**Work instructions**
Go through the data and report each line that holds the string "Thauera".

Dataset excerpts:
☆ ☆ ☆ ☆ ☆ ☆ ☆

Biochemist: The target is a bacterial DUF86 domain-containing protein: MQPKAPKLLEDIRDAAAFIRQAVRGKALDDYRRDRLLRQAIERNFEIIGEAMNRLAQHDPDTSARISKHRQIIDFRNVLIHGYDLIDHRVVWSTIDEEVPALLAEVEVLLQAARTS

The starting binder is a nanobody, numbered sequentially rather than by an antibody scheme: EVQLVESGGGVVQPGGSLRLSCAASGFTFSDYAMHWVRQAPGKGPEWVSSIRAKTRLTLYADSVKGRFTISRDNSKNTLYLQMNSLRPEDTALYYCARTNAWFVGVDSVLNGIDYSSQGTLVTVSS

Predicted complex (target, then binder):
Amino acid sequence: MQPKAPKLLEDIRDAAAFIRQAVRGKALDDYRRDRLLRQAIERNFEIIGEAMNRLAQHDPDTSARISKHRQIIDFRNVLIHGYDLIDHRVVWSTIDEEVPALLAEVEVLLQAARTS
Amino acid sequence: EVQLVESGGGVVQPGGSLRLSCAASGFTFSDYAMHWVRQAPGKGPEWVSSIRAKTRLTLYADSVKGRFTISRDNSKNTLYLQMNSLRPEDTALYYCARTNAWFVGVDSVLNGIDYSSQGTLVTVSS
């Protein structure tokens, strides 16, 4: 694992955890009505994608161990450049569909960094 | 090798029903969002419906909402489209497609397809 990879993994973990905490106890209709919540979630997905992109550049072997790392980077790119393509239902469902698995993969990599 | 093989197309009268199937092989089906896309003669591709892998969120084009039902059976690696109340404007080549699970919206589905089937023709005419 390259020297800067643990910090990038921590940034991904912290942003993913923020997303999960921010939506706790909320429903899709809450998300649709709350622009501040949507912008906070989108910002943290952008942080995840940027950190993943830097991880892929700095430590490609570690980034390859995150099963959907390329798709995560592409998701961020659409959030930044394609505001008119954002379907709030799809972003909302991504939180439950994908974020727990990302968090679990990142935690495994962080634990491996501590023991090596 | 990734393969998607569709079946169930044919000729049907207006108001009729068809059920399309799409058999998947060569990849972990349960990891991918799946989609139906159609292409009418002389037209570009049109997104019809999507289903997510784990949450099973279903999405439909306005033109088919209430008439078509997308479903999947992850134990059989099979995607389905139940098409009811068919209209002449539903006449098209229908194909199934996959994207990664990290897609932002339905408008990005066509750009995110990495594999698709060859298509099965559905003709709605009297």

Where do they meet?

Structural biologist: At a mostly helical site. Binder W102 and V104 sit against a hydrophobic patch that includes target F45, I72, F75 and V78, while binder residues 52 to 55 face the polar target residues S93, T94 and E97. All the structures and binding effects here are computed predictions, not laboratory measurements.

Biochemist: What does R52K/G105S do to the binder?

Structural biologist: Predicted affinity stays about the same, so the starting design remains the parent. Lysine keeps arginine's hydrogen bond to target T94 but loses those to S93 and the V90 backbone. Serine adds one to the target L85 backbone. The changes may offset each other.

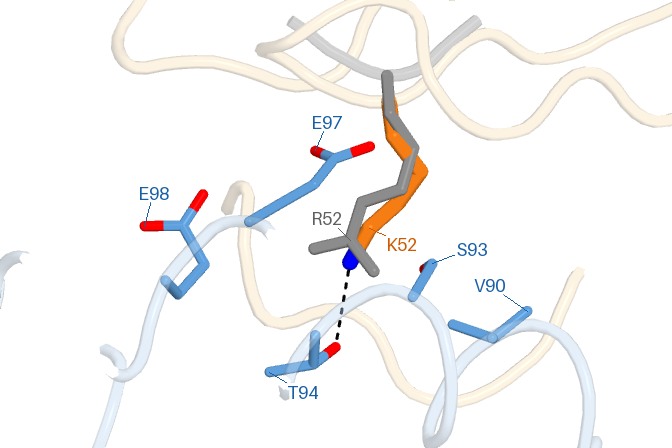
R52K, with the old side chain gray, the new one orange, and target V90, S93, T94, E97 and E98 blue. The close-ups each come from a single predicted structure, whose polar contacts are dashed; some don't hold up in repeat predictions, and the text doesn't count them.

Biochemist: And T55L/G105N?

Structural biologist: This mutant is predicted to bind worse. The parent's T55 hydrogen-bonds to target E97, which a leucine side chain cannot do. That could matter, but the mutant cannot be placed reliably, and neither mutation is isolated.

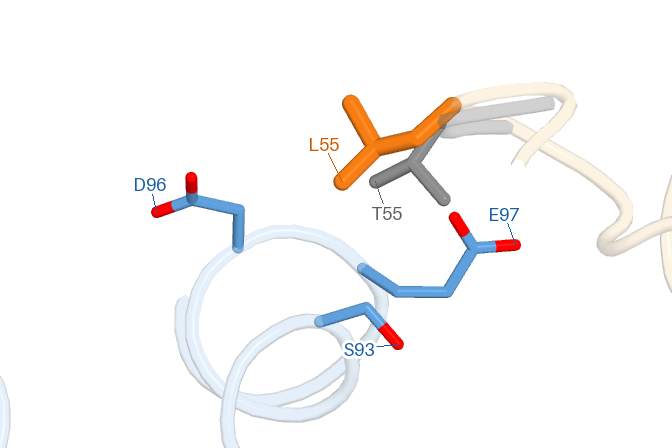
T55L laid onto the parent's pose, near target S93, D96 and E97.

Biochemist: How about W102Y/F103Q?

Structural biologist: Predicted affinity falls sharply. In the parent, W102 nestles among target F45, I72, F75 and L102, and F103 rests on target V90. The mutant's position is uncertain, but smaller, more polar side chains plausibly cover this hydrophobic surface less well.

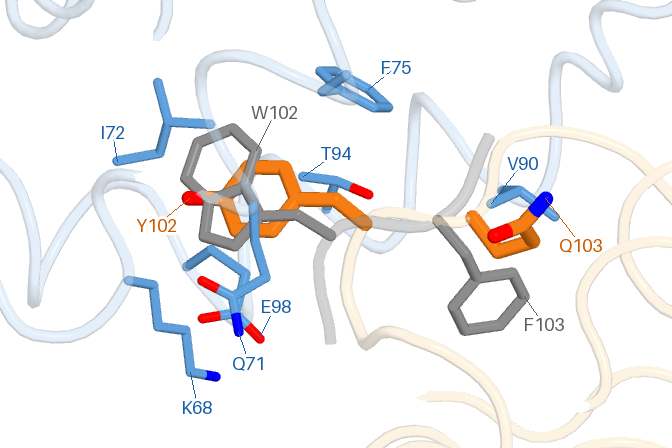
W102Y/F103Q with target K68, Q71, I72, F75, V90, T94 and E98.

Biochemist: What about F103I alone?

☆ ☆ ☆ ☆ ☆ ☆ ☆

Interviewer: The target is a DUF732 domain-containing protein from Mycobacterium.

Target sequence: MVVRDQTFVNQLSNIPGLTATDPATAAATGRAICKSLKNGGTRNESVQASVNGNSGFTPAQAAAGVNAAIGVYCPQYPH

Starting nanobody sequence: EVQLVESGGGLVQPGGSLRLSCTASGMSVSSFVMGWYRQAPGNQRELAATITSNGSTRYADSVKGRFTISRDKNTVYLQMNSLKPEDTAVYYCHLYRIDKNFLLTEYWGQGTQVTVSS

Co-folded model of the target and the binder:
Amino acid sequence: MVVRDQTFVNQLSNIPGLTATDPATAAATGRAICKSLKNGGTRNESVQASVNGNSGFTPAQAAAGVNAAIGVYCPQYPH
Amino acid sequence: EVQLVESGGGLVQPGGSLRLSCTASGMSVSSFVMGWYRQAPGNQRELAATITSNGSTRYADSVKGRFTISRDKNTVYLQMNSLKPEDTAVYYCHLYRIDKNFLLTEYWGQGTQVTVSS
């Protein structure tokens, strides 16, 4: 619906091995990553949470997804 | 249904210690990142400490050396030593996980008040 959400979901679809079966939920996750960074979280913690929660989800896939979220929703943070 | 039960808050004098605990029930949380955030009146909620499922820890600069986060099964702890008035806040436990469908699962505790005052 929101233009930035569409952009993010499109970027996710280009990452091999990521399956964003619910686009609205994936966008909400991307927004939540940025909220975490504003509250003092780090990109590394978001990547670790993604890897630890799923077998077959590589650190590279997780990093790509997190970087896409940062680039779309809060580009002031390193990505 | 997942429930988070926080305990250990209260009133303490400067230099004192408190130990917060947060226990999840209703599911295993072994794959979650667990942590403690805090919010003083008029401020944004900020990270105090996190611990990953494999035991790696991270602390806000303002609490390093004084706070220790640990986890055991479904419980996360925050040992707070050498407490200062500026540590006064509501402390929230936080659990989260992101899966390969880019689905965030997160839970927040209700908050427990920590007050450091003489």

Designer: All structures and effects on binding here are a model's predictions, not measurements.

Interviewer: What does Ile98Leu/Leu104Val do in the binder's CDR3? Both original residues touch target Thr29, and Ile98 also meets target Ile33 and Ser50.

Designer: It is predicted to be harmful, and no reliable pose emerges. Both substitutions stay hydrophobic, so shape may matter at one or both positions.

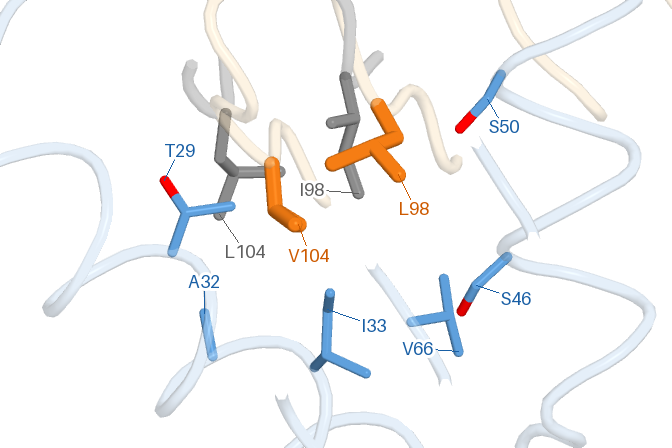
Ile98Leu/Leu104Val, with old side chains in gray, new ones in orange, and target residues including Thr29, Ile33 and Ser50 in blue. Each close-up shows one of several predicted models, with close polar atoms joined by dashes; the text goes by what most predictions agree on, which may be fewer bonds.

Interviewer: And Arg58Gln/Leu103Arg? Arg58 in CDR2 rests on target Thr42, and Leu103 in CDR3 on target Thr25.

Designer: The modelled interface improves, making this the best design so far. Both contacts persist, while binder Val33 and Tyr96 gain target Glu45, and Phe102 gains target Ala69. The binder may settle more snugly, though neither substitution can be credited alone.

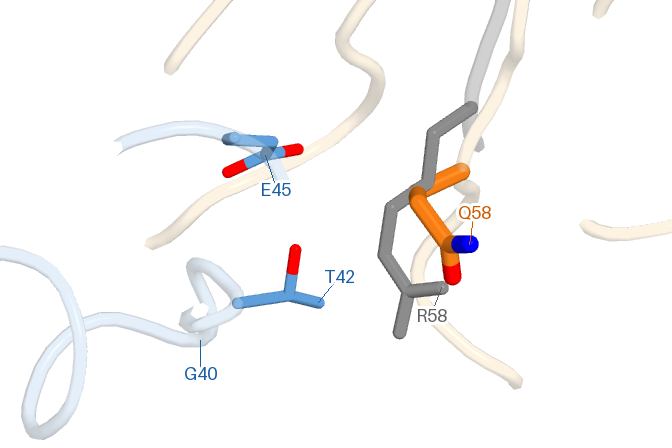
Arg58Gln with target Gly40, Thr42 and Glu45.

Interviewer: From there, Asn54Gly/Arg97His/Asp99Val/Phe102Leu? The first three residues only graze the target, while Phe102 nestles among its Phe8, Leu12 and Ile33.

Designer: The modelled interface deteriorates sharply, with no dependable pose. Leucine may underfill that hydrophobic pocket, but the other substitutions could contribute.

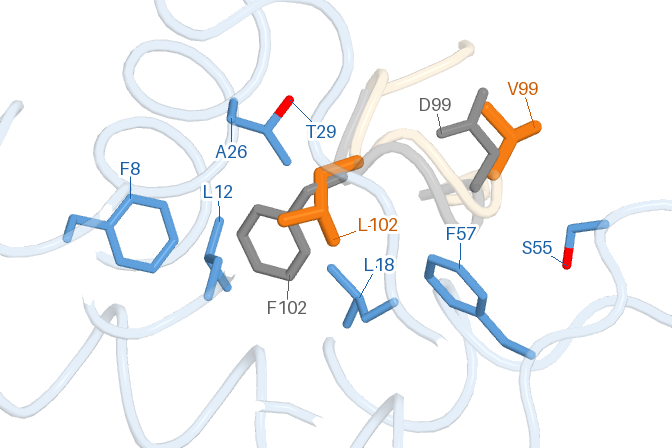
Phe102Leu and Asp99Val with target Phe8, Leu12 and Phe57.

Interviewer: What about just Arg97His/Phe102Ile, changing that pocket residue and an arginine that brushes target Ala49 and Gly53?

☆ ☆ ☆ ☆ ☆ ☆ ☆

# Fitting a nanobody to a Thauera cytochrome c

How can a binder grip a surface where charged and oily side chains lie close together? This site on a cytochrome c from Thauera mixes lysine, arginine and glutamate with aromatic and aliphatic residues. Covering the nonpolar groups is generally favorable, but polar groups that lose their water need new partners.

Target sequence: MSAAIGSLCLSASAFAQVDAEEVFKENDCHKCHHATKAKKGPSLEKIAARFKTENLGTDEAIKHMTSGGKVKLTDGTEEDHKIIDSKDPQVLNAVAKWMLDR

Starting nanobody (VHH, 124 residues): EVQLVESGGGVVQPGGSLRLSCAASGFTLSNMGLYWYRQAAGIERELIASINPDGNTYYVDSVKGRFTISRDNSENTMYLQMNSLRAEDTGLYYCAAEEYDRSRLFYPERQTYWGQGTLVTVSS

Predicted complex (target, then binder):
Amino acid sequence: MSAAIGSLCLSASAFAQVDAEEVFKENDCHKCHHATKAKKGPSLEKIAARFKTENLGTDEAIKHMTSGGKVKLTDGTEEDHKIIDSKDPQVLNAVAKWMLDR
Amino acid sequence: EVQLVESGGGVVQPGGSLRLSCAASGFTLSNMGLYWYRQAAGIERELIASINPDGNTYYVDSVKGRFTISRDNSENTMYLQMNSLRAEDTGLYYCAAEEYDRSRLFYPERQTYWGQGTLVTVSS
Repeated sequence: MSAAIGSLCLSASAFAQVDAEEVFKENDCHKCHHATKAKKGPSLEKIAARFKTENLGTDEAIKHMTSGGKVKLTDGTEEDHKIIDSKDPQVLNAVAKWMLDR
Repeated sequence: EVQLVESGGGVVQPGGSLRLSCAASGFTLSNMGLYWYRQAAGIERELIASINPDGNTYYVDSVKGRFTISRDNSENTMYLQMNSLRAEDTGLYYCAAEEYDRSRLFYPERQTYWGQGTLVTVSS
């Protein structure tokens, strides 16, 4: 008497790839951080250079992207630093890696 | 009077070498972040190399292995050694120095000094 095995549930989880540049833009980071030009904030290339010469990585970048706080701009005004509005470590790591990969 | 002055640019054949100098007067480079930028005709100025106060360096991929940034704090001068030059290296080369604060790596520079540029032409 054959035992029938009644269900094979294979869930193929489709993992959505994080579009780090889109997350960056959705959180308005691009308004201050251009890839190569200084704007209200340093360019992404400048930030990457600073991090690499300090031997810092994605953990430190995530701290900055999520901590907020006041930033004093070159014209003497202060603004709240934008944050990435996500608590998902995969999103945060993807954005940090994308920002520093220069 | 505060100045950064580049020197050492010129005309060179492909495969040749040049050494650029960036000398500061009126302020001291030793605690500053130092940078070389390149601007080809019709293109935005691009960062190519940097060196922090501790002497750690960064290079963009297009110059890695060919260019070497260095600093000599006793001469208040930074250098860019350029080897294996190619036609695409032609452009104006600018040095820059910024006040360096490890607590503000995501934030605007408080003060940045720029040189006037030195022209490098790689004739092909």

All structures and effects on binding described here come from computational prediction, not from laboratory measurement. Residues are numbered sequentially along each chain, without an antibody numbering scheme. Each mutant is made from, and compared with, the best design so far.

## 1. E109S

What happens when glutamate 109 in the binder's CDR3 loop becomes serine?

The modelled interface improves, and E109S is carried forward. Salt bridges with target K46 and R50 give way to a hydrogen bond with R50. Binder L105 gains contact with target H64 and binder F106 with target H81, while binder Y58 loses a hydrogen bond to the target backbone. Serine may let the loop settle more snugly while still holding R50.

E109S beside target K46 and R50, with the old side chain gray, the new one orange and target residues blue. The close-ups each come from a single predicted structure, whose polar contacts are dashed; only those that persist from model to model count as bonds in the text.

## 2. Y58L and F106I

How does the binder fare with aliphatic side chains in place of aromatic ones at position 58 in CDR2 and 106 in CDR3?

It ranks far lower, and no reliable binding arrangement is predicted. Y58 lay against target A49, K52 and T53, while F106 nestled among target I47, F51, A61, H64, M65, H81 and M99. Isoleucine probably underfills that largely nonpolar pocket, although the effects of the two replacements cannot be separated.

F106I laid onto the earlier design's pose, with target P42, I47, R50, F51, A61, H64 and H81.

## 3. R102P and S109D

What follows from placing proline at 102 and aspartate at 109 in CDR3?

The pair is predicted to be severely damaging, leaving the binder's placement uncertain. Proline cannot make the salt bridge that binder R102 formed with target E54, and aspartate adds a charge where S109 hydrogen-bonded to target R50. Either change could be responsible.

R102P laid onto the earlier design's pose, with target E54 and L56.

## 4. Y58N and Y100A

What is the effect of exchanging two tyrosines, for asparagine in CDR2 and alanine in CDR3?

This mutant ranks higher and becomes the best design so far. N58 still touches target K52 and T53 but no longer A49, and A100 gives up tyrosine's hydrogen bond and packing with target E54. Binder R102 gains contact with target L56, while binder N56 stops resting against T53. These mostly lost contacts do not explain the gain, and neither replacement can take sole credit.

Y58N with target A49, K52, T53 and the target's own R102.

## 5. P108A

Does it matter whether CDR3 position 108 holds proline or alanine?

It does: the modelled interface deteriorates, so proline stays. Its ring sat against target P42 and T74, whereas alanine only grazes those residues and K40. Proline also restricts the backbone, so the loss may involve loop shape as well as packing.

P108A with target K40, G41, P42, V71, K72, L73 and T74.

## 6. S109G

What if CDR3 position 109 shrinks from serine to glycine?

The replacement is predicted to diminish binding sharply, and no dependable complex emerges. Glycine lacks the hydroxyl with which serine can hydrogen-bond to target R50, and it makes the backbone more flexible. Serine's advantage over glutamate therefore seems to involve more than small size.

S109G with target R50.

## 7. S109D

☆ ☆ ☆ ☆ ☆ ☆ ☆

**Answer space**
# Fitting a nanobody to a Thauera cytochrome c
How can a binder grip a surface where charged and oily side chains lie close together? This site on a cytochrome c from Thauera mixes lysine, arginine and glutamate with aromatic and aliphatic residues. Covering the nonpolar groups is generally favorable, but polar groups that lose their water need new partners.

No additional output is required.